Chess titans in 'Armageddon' battle for world crown
India's world chess champion Viswanathan Anand on Wednesday took the early lead against his Israeli challenger Boris Gelfand in a rapid fire battle of nerves to decide the biggest prize in the sport.
After drawing on Monday the final regular match in their 12-game Moscow series to leave the world championships level, the two grandmasters were forced into the chess equivalent of a football penalty shootout.
Dubbed the 'Battle of the Armageddon' in chess circles, Wednesday's match sees two of the finest players the world has ever seen lock horns in up to 15 thrilling speed chess games to determine the world champion.
Gelfand and Anand drew the first game of the tie-break but the Indian then recorded a nailbiting victory while playing white in the second game amid huge tension at the host venue of the Tretyakov art gallery in Moscow.
The Israeli was in all sorts of trouble at the start of game one despite playing first with the white pieces but pulled himself out of jail with a series of brilliant moves.
Game two initially appeared to have a similar pattern, as Gelfand used all his defensive resources to repel a series of attacks by the Indian champion.
But with the game apparently heading to a draw in the endgame, Gelfand ceded control of the board with a poorly judged move as massive pressure from his rapidly elapsing time allowance took its toll.
After a series of rapid exchanges and the position hopeless, Gelfand resigned. He must now win one of Monday's next two matches to stop the Indian retaining the title.
With the players knowing one mistake could cost the championships, the match was marked by the almost unbearable tension of past great clashes like the epic world title match between Garry Kasparov and Anatoly Karpov in 1984-85.
Anand, dressed in his usual blue shirt, sat rooted to his chair as the more expressive Gelfand ran his hands through his hair and took long walks away from the board to think out his positions.

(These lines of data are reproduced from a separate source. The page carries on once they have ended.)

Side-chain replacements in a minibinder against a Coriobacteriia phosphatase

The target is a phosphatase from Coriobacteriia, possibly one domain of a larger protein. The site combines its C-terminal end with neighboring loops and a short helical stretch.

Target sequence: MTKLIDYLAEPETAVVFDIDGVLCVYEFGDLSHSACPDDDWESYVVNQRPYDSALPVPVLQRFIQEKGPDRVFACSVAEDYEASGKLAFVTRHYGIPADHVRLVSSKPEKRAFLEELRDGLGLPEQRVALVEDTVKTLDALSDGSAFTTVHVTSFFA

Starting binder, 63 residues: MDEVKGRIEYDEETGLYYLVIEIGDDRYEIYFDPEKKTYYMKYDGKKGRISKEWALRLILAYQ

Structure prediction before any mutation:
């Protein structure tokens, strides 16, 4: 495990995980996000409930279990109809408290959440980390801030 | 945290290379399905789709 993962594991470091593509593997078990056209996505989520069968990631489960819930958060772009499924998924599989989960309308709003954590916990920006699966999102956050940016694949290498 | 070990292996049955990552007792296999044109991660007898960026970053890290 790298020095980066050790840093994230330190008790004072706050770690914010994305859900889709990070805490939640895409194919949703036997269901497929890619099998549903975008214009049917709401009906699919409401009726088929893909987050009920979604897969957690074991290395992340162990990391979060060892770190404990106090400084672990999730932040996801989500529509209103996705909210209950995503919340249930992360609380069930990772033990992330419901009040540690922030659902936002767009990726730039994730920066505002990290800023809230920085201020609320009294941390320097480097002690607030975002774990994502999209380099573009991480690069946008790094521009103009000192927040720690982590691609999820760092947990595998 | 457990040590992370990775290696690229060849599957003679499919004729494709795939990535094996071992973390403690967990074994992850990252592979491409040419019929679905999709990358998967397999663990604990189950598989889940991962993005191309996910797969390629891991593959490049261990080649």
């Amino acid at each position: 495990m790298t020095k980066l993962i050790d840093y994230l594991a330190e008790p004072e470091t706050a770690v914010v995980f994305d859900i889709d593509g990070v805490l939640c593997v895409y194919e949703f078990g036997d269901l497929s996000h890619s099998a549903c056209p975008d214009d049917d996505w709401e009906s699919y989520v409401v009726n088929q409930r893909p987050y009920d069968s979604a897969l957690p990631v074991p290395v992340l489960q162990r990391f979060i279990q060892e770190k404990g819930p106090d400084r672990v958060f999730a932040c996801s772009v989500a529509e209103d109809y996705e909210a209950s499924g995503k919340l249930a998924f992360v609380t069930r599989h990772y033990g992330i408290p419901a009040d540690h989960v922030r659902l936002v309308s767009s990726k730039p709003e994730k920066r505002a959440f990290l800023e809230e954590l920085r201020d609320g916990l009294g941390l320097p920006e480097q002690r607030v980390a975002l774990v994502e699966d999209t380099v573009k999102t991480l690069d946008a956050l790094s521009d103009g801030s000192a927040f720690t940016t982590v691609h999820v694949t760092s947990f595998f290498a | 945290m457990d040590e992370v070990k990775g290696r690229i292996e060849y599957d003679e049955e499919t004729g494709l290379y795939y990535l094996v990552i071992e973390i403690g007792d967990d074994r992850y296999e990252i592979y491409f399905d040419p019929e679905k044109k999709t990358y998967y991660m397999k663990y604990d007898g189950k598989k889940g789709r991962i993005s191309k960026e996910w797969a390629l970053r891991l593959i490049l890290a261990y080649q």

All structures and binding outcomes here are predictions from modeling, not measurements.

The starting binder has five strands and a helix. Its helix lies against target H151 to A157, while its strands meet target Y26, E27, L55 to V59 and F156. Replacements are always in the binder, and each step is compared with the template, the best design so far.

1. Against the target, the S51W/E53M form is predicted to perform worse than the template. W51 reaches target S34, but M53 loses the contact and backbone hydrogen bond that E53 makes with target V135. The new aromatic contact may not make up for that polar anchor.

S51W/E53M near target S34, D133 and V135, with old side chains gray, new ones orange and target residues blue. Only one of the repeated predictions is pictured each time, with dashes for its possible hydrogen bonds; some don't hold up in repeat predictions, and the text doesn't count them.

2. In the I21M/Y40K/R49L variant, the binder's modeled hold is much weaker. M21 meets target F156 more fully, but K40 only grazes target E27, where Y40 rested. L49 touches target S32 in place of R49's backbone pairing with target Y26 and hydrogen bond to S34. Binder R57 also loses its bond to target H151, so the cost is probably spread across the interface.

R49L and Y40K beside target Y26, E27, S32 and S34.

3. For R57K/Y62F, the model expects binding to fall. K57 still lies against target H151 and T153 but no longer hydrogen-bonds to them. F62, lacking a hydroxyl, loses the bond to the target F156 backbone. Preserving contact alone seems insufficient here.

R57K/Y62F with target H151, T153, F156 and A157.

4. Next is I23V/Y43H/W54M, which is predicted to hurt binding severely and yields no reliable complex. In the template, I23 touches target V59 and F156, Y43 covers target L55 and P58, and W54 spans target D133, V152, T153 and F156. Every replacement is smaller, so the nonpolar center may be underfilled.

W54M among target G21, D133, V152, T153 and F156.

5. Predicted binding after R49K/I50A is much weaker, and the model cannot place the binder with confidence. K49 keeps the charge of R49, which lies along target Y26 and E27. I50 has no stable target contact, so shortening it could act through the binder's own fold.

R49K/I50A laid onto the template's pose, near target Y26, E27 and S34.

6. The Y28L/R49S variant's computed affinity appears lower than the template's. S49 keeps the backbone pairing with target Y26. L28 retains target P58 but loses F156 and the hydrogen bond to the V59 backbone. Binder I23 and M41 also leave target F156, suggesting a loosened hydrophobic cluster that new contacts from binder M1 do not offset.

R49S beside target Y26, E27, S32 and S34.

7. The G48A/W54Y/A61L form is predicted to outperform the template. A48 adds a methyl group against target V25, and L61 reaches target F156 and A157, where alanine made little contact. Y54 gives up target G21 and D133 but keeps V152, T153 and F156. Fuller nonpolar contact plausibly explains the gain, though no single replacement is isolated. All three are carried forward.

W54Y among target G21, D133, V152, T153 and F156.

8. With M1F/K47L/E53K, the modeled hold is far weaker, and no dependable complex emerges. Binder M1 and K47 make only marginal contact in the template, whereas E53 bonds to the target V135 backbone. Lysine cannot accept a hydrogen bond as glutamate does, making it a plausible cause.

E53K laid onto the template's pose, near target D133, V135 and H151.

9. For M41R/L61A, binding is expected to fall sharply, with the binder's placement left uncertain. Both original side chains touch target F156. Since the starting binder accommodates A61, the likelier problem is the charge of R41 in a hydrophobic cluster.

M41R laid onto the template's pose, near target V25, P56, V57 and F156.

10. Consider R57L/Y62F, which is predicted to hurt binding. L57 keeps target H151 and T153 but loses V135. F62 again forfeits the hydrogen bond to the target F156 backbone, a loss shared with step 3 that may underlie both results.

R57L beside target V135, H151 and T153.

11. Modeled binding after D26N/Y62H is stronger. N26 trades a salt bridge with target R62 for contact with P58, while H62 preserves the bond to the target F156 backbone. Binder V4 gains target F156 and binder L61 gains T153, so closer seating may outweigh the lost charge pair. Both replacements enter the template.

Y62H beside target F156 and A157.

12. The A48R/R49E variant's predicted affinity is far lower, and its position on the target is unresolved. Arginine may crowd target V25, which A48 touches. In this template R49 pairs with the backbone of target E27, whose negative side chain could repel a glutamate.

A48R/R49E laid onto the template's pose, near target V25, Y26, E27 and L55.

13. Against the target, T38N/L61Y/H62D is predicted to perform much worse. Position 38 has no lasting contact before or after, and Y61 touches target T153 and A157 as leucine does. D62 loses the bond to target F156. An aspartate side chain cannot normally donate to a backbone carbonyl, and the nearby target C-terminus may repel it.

As tension mounted, Gelfand indulged in his favourite stress-busting habit of repeatedly rotating one of the taken bishop pieces in his right hand.
Wednesday's series will initially feature four short 25-minute speed chess games. If this produces no winner then up to 10 more "blitz" 5-minute games can be played with even shorter time restrictions of just five minutes each.
If the scores are still equal after all that, the match would go to a sudden death single game 'golden goal' decider in which black would get four minutes and white five.
In a final game whose tension would be almost unbearable for the players, black would be declared winner in case of a draw because of the shorter time in which it can make moves.
The two masters have displayed titanic control of the board in the 12-game series this month. But with just one win apiece, it lacked the lightning strikes featured in some of the classic encounters of the past.
However the thrilling tie-break is already worthy of a tournament whose history includes the historic 1972 clash in Reykjavik at the height of the Cold War between Bobby Fischer of the US and Soviet great Boris Spassky.